According to the existing charge storage mechanism of capacitive deionization, the invention selects the carbon nano sheet material of the pre-intercalation as an electrode, and utilizes sufficient interlayer spacing to increase Na ⁺ The storage and the simultaneous synthesis of a large number of generated conjugated carbonyl groups provide a premise for the generation of a dynamic intercalation mechanism, and the prepared KC-PCN material has excellent overall performance which is ranked in the front in all symmetrical CDI systems reported in the literature at present.

The invention designs KC pre-intercalation carbon nano-sheets (KC-PCN) with rich conjugated carbonyl groups as novel intercalation electrodes in symmetric capacitance deionization for the first time through a one-step smelting method; the electrode has a unique pre-intercalation layered structure and sufficient interlayer spacing, and provides a large number of active sites for intercalation of electrolyte cations. And a large amount of conjugated carbonyl produced by engineering provides a premise for obtaining a dynamic intercalation mechanism; the prepared KC-PCN can achieve ultrahigh salt removal capacity and excellent cycle stability when used as a capacitive deionization electrode material; the preparation method has the characteristic of simple and convenient operation.

The above description is only for the purpose of illustrating the present invention and the appended claims are not to be construed as limiting the scope of the invention, which is intended to cover all modifications, equivalents and improvements that are within the spirit and scope of the invention as defined by the appended claims.

Claims

1. A method for preparing a KC pre-intercalated carbon nano flake (KC-PCN), the method comprising:

preparing a precursor: adding Maleic Anhydride (MAH) and potassium hydroxide (KOH) into a mortar at room temperature, and grinding for 5 min;

transfer precursor to tube furnace to 2 ^o C min ^-1 At a rate of N ₂ Heating to 700 deg.C under atmosphere ^o C, heat preservation and calcination are carried out for 30 min;

2. The method for preparing KC pre-intercalated carbon nano-platelets (KC-PCN) according to claim 1, wherein the preparation of the precursor: maleic Anhydride (MAH) and potassium hydroxide (KOH) were mixed at room temperature in a ratio of 1:1 into a mortar, and grinding for 5 min.

3. The method for preparing KC pre-intercalated carbon nano-platelets (KC-PCN) according to claim 1, wherein the precursor is transferred to a tube furnace to 2 ^o C min ^-1 At a rate of N ₂ Heating to 700 deg.C under atmosphere ^o And C, performing heat preservation and calcination for 30 min to obtain black powder.

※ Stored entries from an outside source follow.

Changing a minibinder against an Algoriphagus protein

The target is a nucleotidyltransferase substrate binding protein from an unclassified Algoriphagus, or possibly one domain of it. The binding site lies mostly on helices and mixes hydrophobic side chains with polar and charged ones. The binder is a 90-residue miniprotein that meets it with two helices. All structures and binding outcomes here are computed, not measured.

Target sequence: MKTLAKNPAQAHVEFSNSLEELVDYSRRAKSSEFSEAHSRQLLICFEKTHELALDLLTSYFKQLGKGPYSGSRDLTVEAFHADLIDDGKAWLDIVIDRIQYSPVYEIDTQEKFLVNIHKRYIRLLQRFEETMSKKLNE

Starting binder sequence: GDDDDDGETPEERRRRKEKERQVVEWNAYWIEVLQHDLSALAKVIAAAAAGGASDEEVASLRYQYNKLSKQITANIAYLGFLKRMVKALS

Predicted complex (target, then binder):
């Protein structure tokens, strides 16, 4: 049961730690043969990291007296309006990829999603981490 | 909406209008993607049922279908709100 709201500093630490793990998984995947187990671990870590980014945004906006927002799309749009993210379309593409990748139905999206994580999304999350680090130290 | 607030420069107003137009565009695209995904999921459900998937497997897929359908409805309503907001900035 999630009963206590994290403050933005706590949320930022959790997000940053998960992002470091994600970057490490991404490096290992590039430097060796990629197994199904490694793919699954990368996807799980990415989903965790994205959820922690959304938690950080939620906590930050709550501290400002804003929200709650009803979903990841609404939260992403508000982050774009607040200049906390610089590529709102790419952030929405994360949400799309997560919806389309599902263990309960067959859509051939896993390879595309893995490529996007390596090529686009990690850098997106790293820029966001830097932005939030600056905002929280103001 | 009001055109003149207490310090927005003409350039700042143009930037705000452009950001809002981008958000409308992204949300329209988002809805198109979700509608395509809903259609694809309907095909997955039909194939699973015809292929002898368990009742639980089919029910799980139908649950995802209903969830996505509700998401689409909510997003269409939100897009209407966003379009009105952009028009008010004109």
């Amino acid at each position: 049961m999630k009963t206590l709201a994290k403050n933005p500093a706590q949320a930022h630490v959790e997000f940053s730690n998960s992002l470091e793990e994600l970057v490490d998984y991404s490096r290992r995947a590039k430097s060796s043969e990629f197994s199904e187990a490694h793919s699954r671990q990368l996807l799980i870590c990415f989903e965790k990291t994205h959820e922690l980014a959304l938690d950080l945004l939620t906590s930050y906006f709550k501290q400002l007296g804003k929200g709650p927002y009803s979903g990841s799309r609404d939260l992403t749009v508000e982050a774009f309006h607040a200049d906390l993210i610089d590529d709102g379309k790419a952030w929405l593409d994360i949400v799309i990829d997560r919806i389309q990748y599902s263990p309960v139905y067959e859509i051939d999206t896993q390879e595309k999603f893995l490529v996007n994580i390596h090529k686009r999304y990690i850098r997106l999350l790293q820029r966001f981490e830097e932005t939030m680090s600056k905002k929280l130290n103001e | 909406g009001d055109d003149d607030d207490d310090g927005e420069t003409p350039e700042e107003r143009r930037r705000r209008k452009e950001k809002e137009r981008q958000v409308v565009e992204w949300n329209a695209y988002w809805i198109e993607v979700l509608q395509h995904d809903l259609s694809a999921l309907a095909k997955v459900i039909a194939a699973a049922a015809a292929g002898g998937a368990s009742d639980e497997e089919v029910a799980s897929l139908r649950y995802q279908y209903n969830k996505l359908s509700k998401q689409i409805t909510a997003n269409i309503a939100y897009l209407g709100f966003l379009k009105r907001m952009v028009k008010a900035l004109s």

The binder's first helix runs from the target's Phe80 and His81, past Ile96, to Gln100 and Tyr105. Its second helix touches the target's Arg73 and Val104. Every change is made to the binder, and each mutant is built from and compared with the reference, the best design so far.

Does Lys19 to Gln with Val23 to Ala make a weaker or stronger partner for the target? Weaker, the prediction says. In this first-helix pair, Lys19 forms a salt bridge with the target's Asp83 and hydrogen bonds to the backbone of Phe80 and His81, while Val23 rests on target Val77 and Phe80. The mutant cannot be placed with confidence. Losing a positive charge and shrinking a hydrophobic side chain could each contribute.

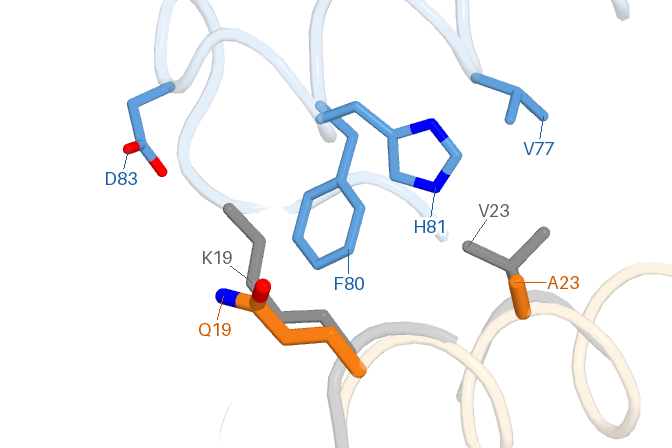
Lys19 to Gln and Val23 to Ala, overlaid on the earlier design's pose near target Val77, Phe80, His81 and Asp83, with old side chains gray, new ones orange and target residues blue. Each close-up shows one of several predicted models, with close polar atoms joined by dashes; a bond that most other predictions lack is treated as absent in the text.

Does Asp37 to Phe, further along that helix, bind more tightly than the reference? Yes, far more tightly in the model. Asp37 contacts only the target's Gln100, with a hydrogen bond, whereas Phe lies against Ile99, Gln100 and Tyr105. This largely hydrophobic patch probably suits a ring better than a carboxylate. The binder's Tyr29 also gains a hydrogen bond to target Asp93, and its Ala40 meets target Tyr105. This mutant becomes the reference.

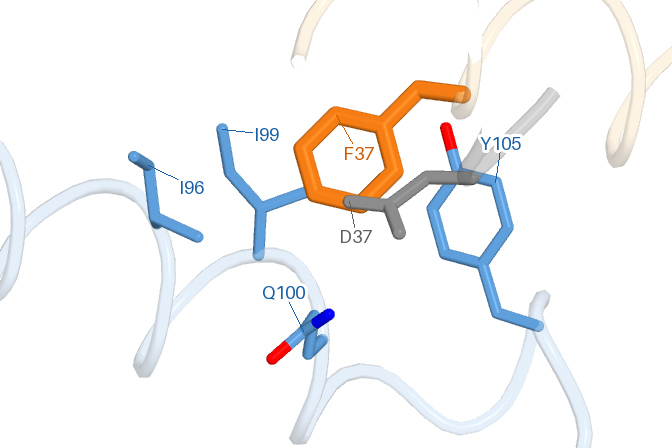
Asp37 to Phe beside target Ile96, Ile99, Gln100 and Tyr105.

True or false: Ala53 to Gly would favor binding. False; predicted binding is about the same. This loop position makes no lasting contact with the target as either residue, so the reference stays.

4. The method for preparing KC pre-intercalated carbon nano-platelets (KC-PCN) as defined in claim 1, wherein the obtained black powder is washed with 1 mol/L hydrochloric acid solution and deionized water to pH 7, and dried for 12 h to obtain the final product.

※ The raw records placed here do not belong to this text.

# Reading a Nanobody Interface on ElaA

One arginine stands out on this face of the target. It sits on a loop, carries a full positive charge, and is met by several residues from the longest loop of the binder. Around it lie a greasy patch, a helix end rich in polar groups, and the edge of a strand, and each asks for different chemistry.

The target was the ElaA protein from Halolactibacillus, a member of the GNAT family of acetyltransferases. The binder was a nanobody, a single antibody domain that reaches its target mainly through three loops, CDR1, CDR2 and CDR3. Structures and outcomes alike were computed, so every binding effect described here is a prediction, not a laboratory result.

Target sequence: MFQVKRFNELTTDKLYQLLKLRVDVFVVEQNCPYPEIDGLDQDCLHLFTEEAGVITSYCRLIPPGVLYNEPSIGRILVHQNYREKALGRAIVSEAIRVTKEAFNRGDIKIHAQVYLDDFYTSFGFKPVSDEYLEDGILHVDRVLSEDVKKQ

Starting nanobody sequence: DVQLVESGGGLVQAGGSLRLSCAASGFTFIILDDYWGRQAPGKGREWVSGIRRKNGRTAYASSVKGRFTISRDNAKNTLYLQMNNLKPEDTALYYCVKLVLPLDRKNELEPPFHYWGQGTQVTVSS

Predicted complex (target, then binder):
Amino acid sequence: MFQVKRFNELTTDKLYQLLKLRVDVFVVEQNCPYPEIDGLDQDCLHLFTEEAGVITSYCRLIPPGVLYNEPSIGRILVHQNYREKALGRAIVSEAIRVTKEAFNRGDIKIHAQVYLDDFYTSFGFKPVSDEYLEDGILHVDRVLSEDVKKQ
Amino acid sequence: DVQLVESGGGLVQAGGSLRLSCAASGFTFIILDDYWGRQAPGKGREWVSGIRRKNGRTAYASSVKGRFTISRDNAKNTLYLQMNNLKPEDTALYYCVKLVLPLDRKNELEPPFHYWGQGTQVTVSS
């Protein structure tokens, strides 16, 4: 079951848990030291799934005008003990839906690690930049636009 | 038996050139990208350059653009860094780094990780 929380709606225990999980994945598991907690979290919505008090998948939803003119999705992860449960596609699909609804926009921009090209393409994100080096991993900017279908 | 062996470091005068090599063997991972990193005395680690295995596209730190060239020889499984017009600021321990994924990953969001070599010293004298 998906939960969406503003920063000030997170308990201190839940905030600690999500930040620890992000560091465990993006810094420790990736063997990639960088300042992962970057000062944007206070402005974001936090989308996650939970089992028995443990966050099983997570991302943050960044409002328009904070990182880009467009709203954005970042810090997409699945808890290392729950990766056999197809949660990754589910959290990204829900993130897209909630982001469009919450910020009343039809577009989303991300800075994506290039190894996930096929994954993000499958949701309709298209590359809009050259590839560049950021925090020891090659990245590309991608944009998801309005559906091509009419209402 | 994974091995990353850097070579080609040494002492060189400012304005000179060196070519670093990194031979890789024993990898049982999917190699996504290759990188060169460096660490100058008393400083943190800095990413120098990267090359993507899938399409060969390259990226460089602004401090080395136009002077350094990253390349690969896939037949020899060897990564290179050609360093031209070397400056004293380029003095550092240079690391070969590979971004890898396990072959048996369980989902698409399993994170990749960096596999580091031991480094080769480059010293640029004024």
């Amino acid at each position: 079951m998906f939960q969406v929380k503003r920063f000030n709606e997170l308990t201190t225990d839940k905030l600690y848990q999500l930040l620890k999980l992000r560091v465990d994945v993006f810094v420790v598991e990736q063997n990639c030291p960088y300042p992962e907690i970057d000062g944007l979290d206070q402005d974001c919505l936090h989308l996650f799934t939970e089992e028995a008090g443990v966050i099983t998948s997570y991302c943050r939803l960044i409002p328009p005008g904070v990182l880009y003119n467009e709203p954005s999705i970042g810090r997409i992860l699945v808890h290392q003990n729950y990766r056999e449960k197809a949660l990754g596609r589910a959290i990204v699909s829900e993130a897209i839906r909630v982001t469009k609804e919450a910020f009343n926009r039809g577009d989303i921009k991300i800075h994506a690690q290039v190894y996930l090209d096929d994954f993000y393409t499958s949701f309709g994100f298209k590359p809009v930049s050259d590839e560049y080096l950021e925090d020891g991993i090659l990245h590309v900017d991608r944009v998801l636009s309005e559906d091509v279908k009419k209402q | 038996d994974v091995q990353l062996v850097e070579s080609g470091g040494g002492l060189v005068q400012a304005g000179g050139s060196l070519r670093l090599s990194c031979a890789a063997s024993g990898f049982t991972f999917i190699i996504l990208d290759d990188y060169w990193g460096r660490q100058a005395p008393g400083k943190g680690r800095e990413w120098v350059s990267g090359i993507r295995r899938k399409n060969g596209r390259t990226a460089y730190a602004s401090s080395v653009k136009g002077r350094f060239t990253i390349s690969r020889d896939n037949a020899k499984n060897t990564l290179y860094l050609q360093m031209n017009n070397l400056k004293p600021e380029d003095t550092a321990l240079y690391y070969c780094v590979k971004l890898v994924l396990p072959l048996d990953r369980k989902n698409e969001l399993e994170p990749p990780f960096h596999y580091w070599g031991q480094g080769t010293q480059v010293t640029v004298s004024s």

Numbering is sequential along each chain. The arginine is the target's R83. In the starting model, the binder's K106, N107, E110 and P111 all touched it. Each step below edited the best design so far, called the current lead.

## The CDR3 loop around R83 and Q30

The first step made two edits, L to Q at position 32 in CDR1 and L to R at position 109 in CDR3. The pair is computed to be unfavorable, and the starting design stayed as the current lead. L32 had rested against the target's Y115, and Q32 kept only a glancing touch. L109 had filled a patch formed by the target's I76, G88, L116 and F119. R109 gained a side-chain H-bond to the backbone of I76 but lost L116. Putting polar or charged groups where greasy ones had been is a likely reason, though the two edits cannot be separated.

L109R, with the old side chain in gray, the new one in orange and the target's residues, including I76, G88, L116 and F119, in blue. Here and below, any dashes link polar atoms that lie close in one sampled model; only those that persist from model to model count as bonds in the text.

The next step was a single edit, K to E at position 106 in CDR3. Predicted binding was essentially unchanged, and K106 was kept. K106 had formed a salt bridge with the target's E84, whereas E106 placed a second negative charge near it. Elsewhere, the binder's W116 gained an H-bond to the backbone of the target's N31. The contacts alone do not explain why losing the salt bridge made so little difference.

5. A KC pre-intercalated carbon nano-platelet (KC-PCN) prepared by the method for preparing the KC pre-intercalated carbon nano-platelet (KC-PCN) as defined in any one of claims 1 to 4.

6. An electrode prepared from the KC pre-intercalated carbon nano-flake (KC-PCN) of any one of claims 1 to 4 by the method of preparing the electrode by mixing 30 mg of active material, acetylene black and polyvinylidene fluoride (PVDF) in a ratio of 8: 1:1 quality ofDispersing in ethanol to obtain homogenate, and uniformly coating the homogenate on graphite paper (5 cm × 6 cm) 120 ^o And C, drying overnight.

7. A capacitive deionization unit assembled from the electrode material as claimed in claim 6.

8. A solar energy system incorporating capacitive deionization as claimed in claim 7.

9. An installation for producing fresh water by industrial desalination of sea water according to claim 8.